The new Olympic champion is Diyora Keldiyorova! It is a first ever Olympic medal for a woman in Uzbek judo and a first gold for the country. Her first Olympic Games has been an unrivalled success, not luck, not chance, but the product of hard work and incredible planning. What a day for Uzbekistan!
Coach Marko Spittka bows to his new Olympic champion.

From the beginning of the final block there was an expectant energy. The first repechage contest was a ne-waza battle from the very beginning. Pimenta (BRA) and Ballhaus (GER) Were tactical in their approach, not wanting to make a mistake in tachi-waza but both took on a whole different attitude on the ground, hunting for space and opportunity. Eventually, deep into golden score, it was the Brazilian who found her space to win by shime-waza and progress to the bronze medal contest.

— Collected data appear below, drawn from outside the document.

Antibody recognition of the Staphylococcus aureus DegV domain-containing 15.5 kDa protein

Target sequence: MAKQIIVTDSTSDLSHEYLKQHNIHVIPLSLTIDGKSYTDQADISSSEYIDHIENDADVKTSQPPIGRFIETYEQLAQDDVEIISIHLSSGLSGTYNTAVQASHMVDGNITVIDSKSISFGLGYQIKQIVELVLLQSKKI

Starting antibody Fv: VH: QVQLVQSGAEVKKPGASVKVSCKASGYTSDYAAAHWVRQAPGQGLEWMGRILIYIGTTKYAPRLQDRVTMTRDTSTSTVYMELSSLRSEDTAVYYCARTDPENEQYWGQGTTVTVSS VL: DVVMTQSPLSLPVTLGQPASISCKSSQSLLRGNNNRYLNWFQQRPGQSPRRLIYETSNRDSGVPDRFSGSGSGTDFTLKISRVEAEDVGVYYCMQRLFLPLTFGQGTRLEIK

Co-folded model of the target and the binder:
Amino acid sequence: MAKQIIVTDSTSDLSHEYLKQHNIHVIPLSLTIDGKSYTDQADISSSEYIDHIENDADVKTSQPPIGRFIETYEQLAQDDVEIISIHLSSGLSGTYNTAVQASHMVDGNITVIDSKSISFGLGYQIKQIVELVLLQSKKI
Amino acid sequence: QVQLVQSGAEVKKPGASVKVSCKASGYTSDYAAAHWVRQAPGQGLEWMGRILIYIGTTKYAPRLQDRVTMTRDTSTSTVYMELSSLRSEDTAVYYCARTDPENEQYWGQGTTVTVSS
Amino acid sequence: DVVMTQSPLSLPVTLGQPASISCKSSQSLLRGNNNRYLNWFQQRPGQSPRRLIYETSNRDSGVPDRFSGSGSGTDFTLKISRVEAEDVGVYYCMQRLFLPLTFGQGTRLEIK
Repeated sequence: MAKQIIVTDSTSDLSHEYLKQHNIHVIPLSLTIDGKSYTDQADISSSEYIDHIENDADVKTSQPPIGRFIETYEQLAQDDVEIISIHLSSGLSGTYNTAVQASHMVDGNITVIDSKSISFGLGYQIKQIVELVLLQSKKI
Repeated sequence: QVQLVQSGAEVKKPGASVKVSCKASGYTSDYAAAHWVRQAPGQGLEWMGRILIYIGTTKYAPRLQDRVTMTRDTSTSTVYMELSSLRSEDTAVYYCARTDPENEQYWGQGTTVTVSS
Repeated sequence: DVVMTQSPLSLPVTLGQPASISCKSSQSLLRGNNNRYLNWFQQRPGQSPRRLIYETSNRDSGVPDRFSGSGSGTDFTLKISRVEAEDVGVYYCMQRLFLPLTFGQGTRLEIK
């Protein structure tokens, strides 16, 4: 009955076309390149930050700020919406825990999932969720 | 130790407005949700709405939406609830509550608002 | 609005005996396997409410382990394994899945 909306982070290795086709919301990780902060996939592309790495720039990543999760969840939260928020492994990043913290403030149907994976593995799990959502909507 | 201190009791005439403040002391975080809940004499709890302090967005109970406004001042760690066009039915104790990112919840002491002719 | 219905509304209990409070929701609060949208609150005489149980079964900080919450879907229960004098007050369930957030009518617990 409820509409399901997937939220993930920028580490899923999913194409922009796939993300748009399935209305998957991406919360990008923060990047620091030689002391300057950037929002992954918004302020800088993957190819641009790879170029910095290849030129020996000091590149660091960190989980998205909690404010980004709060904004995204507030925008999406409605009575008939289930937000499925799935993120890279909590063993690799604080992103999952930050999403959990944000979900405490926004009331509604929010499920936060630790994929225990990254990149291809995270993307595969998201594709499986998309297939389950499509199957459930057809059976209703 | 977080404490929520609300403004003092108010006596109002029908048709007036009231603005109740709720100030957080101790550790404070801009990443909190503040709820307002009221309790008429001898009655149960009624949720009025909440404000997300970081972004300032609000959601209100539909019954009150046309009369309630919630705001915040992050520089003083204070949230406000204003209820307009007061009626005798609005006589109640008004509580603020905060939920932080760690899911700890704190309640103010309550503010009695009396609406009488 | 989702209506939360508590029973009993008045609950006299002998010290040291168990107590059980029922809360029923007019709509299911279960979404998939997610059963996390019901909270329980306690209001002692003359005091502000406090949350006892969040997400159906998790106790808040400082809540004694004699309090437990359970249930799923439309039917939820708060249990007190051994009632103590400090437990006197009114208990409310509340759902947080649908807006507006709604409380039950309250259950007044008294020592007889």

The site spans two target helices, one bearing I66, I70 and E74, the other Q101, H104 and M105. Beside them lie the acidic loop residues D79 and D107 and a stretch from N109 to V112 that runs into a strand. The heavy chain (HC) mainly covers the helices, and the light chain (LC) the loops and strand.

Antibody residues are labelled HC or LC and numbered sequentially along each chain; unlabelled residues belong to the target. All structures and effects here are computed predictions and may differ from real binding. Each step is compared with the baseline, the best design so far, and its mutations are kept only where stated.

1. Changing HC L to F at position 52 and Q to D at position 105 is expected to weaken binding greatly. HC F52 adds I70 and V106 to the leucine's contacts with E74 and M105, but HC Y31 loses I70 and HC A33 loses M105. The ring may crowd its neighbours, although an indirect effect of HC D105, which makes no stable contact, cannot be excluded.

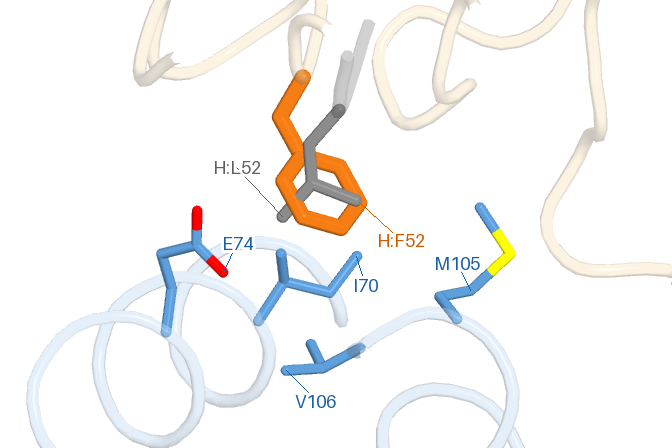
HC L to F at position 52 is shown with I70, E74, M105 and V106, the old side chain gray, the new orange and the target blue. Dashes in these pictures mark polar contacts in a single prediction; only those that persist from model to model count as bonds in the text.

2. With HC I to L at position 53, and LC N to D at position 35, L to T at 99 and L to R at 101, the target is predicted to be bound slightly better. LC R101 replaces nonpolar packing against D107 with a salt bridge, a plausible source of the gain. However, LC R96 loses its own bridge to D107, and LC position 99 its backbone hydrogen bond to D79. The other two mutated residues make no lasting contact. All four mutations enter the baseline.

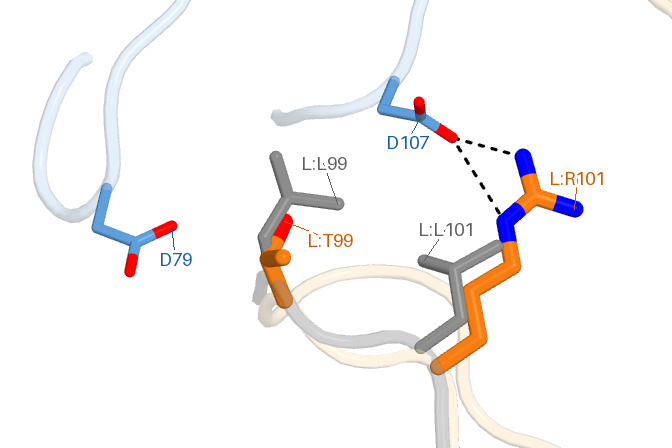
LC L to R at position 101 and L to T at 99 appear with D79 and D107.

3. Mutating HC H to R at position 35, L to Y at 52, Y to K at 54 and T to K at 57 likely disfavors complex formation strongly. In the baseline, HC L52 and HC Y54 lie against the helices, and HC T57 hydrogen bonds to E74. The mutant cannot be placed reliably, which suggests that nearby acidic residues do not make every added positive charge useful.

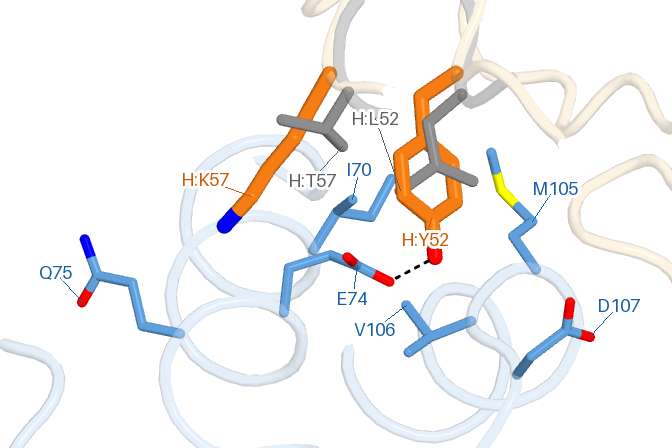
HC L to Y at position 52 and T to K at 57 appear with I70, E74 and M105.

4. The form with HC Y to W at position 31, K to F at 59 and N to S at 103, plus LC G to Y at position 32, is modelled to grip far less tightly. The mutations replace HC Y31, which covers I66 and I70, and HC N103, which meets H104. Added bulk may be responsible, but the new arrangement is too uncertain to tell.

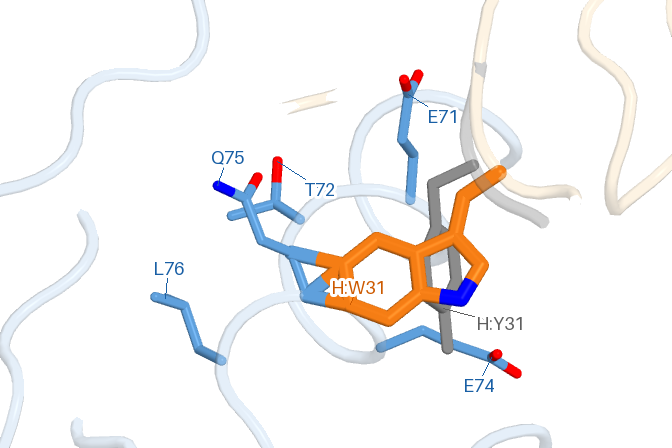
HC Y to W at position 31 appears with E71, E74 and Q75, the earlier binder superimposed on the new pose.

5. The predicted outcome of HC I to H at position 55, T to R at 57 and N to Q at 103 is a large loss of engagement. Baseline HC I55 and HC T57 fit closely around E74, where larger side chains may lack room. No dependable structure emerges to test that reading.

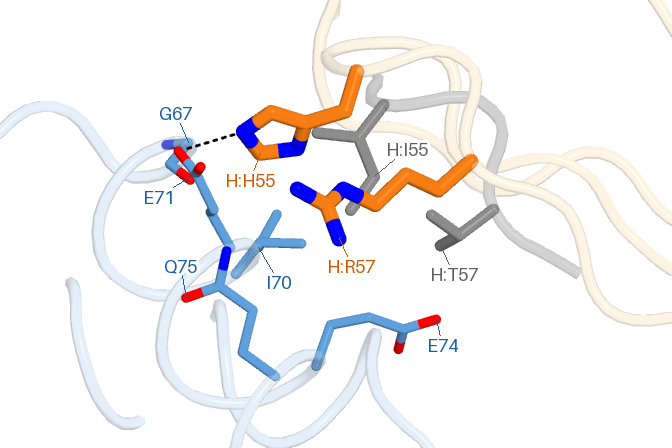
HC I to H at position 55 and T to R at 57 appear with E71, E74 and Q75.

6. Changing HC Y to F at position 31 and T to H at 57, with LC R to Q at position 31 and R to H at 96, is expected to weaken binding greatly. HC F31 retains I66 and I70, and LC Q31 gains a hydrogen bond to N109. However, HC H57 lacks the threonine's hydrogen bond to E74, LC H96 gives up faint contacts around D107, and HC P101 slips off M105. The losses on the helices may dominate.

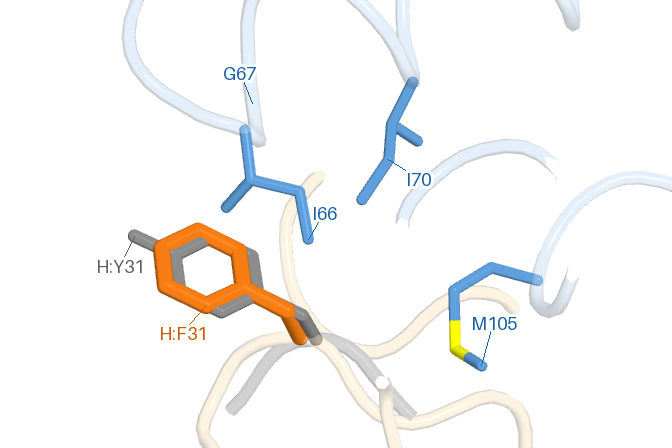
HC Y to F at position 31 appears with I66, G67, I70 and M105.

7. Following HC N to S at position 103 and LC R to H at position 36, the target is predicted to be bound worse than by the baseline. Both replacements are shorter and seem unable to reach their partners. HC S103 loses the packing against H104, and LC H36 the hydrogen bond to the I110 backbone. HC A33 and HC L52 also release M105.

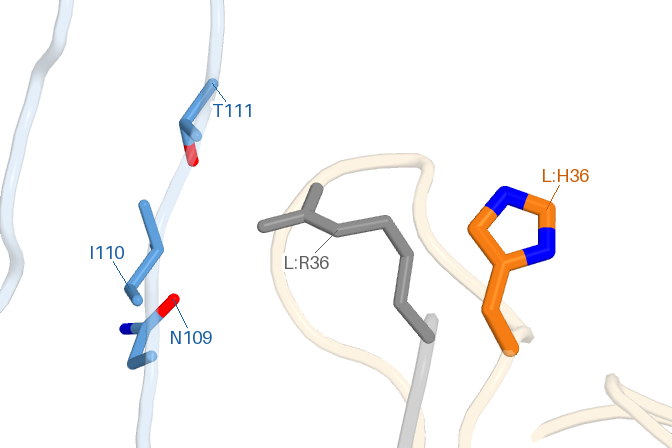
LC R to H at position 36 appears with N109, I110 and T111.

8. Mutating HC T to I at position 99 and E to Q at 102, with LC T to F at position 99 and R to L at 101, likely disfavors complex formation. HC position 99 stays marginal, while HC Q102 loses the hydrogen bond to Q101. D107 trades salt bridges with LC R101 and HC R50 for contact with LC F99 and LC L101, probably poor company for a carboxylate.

Larissa Pimenta (BRA) secured her chance to fight for an Olympic medal.

In the second repechage contest Gefen Primo (ISR) took on Reka Pupp (HUN) but the Hungarian took only 45 seconds to dispatch her opponent with a perfectly timed juji-gatame. The day two final block began as a ne-waza festival!

Pupp (HUN) reaches another Olympic medal match having placed 5th in Tokyo.

The semi-final line-up fully respected the current world ranking despite the shock defeat of Uta Abe in round two. She was not seeded and perhaps that was her downfall as it was the world number one who threw her in the end.

Keldiyorova defeated Abe.

In the first semi-final, Tokyo -48 kg Olympic champion Distria Krasniqi (KOS) faced double Olympic medallist and current world champion Odette Giuffrida (ITA). The Italian was more active from the beginning but without making real contact. Krasniqi’s attacks, though not frequent, were more incisive but it was a failure to grip which eventually decided the contest, the Kosovan winning, 3 penalties to one. This is an outstanding result, putting her in her second final in a row but this time at a new weight. Not many judoka have ever done that!

Krasniqi and Giuffrida in full flow in Paris.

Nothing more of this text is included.